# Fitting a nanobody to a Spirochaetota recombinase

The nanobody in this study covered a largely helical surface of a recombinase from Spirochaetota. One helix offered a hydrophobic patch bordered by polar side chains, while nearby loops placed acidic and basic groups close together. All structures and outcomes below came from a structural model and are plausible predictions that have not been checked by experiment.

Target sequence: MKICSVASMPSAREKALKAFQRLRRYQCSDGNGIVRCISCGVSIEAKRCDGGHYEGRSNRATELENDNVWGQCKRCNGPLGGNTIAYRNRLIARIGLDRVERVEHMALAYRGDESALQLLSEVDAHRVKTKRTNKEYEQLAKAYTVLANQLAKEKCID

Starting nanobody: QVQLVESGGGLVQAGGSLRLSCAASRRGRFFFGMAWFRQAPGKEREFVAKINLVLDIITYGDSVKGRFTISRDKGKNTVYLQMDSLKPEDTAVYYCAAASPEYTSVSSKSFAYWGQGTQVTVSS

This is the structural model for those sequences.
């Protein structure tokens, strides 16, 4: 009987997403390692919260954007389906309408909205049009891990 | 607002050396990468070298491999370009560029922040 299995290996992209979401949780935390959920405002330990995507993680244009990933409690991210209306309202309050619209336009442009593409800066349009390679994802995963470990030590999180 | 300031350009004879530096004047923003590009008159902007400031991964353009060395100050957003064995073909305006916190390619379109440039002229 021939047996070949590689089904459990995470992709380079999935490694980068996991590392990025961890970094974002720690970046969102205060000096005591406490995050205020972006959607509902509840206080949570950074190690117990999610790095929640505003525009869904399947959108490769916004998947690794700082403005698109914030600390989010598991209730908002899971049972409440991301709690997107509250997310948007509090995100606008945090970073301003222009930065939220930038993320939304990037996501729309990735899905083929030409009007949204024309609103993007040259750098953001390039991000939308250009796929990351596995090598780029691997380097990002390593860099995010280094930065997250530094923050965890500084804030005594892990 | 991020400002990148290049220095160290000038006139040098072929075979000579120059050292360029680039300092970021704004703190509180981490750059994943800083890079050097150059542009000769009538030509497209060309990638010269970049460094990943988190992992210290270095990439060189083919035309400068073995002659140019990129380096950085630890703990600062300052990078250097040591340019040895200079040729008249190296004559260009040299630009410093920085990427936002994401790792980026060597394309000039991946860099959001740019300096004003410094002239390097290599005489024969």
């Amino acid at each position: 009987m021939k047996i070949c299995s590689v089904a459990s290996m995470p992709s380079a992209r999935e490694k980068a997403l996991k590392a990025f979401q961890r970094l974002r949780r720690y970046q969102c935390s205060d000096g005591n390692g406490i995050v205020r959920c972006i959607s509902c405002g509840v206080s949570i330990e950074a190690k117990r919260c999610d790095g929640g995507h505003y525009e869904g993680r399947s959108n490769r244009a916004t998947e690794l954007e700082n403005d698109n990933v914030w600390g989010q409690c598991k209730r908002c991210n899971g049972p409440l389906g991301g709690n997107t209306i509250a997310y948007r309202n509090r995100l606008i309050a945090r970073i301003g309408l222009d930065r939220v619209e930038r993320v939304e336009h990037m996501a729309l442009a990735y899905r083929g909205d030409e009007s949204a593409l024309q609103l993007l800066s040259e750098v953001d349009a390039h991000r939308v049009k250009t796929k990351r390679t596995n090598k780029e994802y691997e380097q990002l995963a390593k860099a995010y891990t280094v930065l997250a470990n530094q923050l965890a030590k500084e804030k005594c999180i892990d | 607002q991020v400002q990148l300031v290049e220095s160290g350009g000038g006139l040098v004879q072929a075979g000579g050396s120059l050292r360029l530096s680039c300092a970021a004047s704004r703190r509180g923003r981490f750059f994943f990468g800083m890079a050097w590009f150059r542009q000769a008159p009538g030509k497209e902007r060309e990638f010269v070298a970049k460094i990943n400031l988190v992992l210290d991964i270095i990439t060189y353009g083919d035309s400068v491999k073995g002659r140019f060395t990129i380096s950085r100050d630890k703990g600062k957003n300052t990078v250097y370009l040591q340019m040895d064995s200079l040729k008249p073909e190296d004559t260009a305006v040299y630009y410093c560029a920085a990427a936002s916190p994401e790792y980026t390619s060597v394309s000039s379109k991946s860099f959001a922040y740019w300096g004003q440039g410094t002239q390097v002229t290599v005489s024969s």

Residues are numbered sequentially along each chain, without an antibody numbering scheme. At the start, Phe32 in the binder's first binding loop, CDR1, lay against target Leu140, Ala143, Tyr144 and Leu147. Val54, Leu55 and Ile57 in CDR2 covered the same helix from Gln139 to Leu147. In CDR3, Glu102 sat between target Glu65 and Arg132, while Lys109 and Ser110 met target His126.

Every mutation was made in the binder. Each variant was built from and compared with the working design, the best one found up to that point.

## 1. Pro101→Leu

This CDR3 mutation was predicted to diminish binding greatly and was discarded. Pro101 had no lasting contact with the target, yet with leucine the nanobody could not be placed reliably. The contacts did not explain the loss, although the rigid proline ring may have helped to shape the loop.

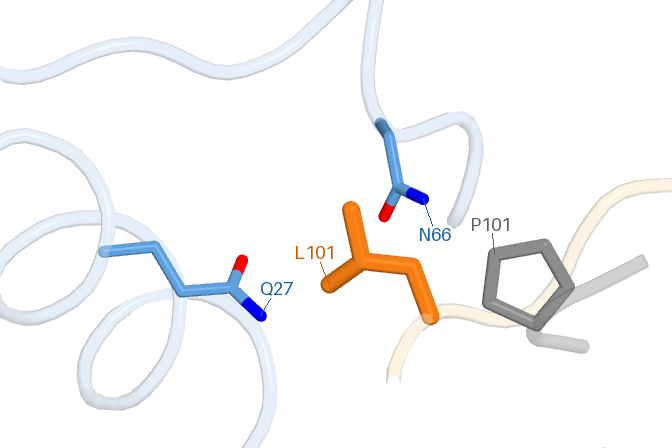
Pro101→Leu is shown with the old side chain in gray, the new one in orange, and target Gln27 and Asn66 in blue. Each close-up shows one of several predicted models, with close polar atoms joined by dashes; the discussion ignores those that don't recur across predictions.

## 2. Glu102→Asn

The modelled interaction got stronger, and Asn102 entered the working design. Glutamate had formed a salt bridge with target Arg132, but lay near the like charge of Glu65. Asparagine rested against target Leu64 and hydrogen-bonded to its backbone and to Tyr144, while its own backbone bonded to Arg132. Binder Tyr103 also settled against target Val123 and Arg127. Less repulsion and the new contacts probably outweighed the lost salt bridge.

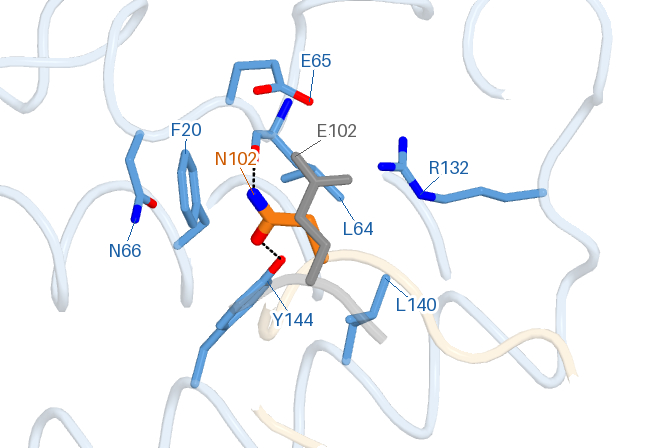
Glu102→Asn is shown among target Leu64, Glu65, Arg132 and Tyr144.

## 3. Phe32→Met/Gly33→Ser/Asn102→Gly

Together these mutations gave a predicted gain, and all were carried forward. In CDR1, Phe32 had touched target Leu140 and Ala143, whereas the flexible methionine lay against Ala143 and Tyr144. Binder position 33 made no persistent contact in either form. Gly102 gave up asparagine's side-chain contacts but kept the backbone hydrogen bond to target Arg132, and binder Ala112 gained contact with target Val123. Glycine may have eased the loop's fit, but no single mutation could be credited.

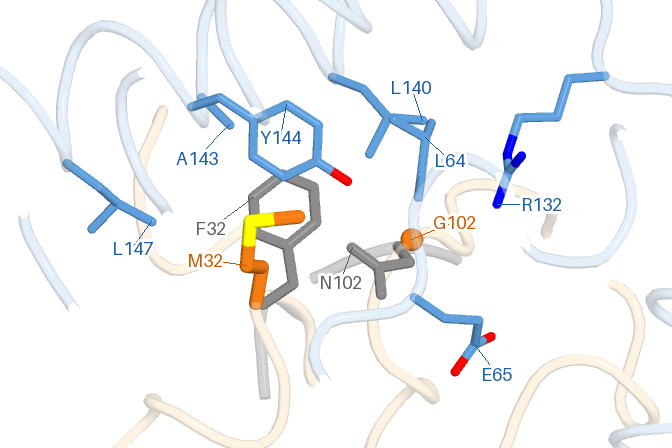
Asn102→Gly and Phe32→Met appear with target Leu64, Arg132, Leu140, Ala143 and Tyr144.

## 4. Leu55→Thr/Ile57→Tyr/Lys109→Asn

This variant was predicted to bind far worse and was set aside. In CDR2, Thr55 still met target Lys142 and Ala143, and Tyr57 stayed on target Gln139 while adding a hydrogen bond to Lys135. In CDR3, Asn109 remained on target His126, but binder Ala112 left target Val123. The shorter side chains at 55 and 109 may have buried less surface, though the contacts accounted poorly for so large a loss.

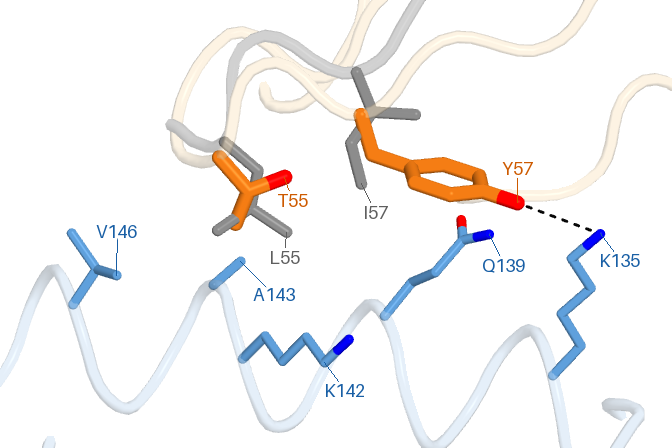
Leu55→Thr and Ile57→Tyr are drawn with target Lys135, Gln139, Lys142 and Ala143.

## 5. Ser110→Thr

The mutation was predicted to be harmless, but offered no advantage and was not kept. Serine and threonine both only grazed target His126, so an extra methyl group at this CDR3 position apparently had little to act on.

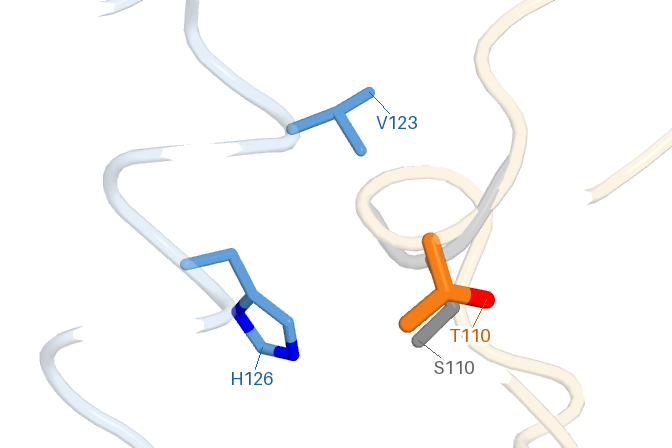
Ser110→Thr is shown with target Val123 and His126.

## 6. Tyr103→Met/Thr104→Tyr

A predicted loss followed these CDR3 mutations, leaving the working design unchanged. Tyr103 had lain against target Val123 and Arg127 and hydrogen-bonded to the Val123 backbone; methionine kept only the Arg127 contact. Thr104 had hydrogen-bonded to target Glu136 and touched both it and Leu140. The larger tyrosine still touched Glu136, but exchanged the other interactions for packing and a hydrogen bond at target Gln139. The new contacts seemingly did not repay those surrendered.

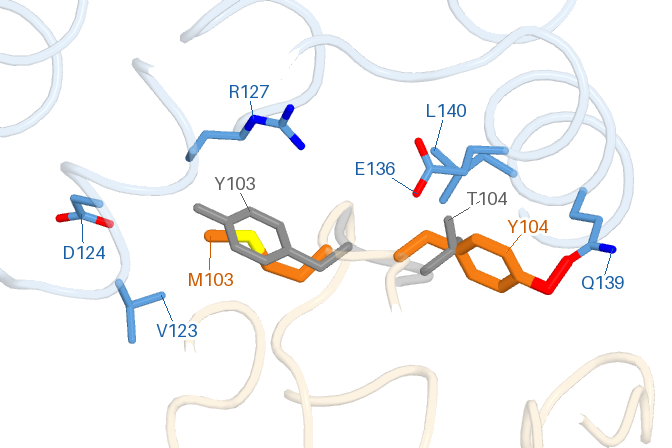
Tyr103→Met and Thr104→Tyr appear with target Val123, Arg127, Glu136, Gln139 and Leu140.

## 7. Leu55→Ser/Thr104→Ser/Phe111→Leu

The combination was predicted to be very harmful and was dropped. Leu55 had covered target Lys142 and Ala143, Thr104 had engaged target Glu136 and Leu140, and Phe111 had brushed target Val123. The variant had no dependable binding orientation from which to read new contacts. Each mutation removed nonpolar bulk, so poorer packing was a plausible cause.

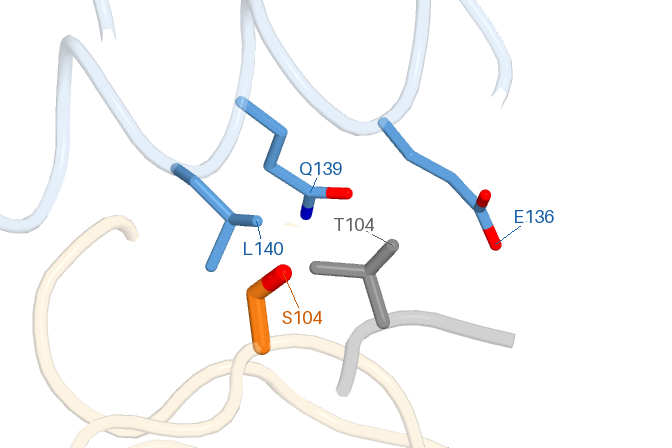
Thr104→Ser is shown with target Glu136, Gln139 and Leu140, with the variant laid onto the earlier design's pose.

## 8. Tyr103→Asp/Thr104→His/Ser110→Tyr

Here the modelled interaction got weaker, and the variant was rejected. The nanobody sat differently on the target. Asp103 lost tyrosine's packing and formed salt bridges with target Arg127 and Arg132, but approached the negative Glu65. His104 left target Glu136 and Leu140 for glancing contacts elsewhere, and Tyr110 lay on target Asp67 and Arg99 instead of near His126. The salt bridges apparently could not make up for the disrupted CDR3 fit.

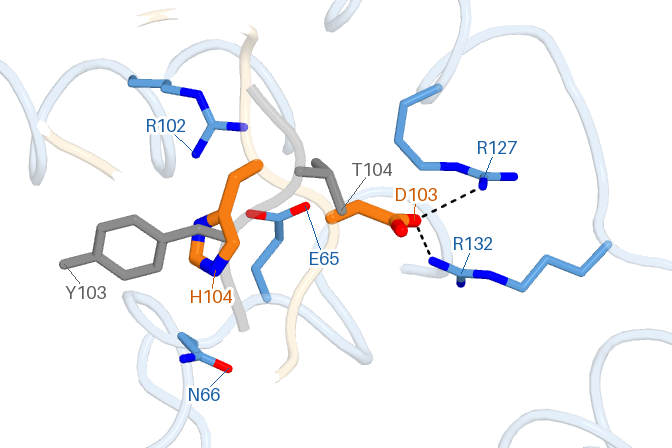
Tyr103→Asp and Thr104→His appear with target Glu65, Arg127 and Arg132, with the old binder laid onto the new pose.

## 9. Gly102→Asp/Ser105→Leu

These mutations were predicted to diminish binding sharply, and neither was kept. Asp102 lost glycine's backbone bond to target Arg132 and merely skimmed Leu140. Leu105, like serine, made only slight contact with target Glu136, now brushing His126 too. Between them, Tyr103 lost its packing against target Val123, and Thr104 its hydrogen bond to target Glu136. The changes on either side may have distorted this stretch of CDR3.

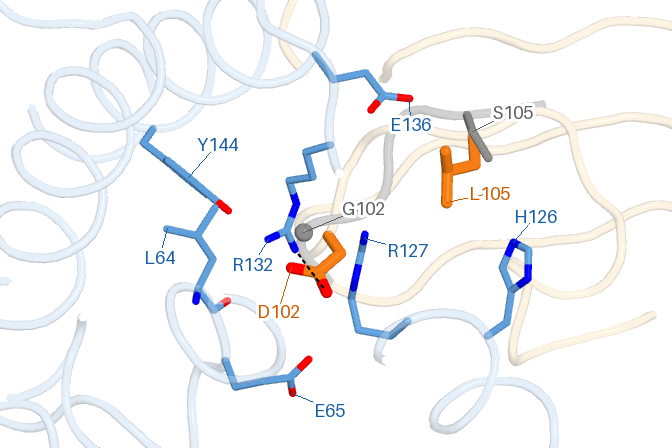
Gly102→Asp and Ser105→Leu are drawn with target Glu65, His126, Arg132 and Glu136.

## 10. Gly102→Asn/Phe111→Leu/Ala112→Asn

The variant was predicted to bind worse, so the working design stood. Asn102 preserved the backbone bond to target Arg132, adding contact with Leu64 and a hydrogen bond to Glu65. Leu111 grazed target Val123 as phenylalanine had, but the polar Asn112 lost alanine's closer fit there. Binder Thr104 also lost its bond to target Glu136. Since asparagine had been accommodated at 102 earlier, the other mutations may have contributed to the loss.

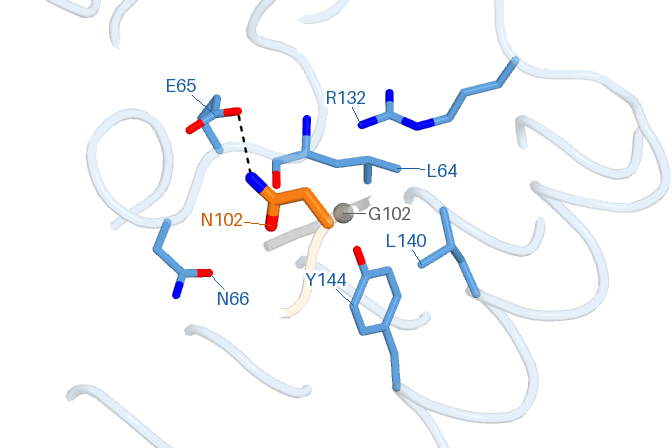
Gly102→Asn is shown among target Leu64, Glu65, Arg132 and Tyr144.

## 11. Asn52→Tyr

-----

# ASSIGNMENT
With the pictures omitted, print the lines above exactly, beginning at the line with "Pro101→Leu is shown" and going on through the line with "Glu102→Asn is shown".

# OUTPUT FOR THIS EXERCISE
Pro101→Leu is shown with the old side chain in gray, the new one in orange, and target Gln27 and Asn66 in blue. Each close-up shows one of several predicted models, with close polar atoms joined by dashes; the discussion ignores those that don't recur across predictions.

## 2. Glu102→Asn

The modelled interaction got stronger, and Asn102 entered the working design. Glutamate had formed a salt bridge with target Arg132, but lay near the like charge of Glu65. Asparagine rested against target Leu64 and hydrogen-bonded to its backbone and to Tyr144, while its own backbone bonded to Arg132. Binder Tyr103 also settled against target Val123 and Arg127. Less repulsion and the new contacts probably outweighed the lost salt bridge.

Glu102→Asn is shown among target Leu64, Glu65, Arg132 and Tyr144.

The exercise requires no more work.